AIM OF THE EXERCISE: Filter the records for lines holding the string "expected".

INPUT MATERIAL:
________________________________________
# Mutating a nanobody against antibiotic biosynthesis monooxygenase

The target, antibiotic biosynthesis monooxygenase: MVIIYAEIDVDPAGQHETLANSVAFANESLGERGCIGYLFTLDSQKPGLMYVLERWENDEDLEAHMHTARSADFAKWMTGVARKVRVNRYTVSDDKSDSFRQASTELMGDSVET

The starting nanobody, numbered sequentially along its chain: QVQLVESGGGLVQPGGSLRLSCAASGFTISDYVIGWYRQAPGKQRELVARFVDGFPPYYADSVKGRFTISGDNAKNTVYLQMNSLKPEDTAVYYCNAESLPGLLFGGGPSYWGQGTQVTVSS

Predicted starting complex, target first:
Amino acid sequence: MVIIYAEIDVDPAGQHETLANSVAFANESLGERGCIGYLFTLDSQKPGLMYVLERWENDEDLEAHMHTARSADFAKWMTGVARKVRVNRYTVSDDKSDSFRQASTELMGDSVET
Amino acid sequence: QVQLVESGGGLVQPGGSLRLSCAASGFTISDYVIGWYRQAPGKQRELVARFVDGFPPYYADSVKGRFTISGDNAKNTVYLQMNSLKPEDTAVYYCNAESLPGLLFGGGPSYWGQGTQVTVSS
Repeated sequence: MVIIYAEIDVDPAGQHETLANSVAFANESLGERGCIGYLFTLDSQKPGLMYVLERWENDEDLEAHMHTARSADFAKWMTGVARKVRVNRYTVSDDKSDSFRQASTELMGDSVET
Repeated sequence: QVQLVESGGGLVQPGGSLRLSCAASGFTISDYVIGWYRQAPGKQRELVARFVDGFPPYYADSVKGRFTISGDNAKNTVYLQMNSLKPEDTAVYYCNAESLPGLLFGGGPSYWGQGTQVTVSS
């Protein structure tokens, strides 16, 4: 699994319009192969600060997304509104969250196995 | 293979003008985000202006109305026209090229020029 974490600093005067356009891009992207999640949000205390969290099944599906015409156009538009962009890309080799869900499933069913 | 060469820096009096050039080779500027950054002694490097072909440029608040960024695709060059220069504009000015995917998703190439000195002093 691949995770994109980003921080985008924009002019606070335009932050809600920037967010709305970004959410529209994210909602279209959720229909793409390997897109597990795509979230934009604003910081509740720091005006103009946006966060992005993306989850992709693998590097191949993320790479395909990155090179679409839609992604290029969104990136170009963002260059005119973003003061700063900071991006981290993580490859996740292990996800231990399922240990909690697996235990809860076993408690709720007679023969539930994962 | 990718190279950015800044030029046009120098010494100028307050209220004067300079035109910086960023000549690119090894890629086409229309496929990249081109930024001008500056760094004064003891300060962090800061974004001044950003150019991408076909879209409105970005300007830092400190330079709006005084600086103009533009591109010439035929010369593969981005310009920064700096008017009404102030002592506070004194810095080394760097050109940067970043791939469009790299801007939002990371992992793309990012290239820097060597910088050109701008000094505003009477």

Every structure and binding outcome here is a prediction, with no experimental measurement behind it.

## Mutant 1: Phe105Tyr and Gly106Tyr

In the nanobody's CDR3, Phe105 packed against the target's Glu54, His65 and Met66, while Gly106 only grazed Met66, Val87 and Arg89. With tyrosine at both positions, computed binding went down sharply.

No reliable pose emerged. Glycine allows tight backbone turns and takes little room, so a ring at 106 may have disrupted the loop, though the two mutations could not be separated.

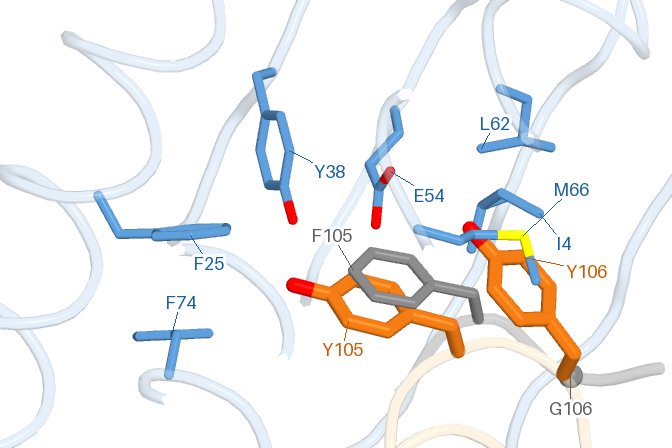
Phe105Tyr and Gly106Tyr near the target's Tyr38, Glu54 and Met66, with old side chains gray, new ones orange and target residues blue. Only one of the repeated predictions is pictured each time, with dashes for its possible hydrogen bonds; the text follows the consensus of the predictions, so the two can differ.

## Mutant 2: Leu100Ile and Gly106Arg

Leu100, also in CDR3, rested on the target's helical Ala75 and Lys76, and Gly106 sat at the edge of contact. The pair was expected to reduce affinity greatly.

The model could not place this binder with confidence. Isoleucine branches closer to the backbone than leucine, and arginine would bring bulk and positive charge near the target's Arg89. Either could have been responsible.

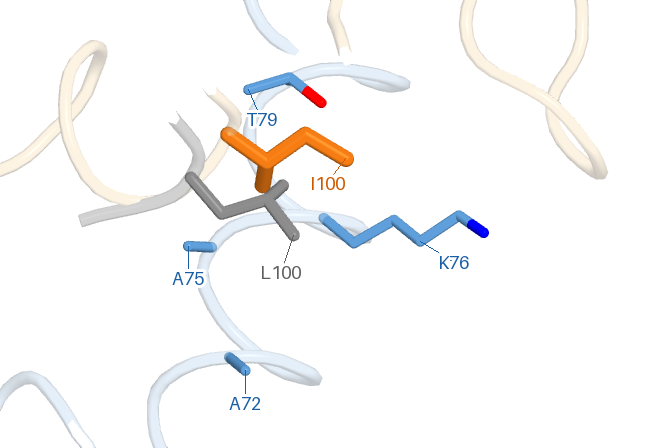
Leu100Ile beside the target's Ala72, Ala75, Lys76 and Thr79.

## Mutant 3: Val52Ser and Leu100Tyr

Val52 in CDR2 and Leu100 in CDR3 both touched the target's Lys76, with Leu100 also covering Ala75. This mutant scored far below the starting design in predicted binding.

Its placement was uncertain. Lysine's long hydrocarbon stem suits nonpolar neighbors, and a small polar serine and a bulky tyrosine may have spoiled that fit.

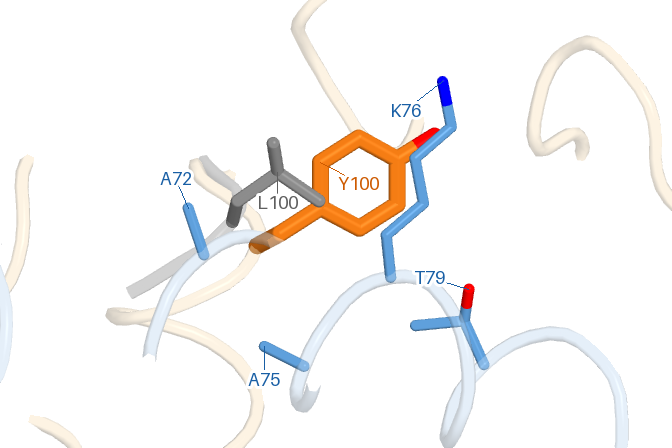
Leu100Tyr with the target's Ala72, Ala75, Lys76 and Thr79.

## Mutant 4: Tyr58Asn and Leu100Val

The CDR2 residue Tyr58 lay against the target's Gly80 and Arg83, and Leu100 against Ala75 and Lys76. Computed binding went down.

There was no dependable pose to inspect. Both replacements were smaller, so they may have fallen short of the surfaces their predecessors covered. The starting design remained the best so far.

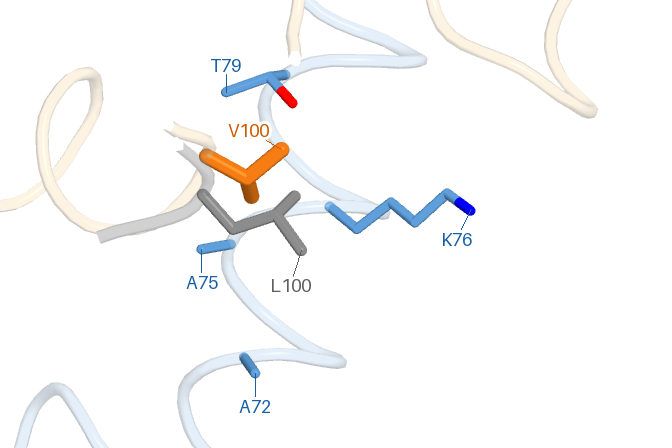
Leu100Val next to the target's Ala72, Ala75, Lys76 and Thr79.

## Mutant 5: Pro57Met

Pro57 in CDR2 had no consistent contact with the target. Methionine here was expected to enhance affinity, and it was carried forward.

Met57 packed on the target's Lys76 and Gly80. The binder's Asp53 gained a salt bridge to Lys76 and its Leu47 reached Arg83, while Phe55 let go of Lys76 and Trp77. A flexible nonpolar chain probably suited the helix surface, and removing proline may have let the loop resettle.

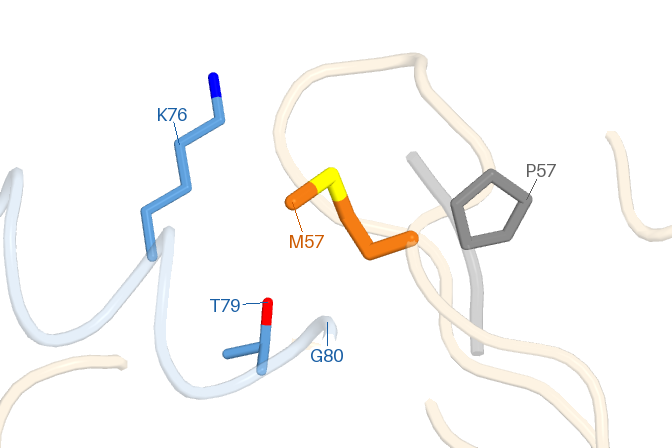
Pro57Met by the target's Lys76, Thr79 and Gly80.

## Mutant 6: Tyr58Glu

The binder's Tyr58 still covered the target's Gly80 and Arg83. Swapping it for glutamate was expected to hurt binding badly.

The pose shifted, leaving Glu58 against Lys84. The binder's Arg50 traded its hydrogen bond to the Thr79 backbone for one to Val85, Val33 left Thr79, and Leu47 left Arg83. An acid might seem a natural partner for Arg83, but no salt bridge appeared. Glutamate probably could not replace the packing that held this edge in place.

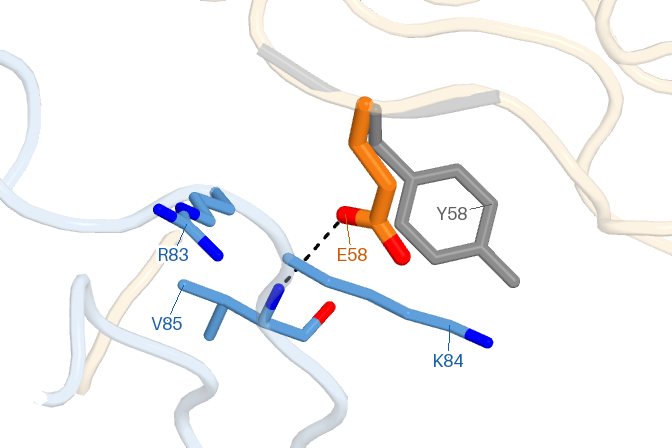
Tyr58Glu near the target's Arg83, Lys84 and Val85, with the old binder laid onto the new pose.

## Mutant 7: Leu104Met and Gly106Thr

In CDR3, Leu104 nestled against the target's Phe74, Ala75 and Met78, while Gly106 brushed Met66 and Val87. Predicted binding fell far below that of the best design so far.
________________________________________
EXERCISE OUTPUT:
Leu100, also in CDR3, rested on the target's helical Ala75 and Lys76, and Gly106 sat at the edge of contact. The pair was expected to reduce affinity greatly.
Pro57 in CDR2 had no consistent contact with the target. Methionine here was expected to enhance affinity, and it was carried forward.
The binder's Tyr58 still covered the target's Gly80 and Arg83. Swapping it for glutamate was expected to hurt binding badly.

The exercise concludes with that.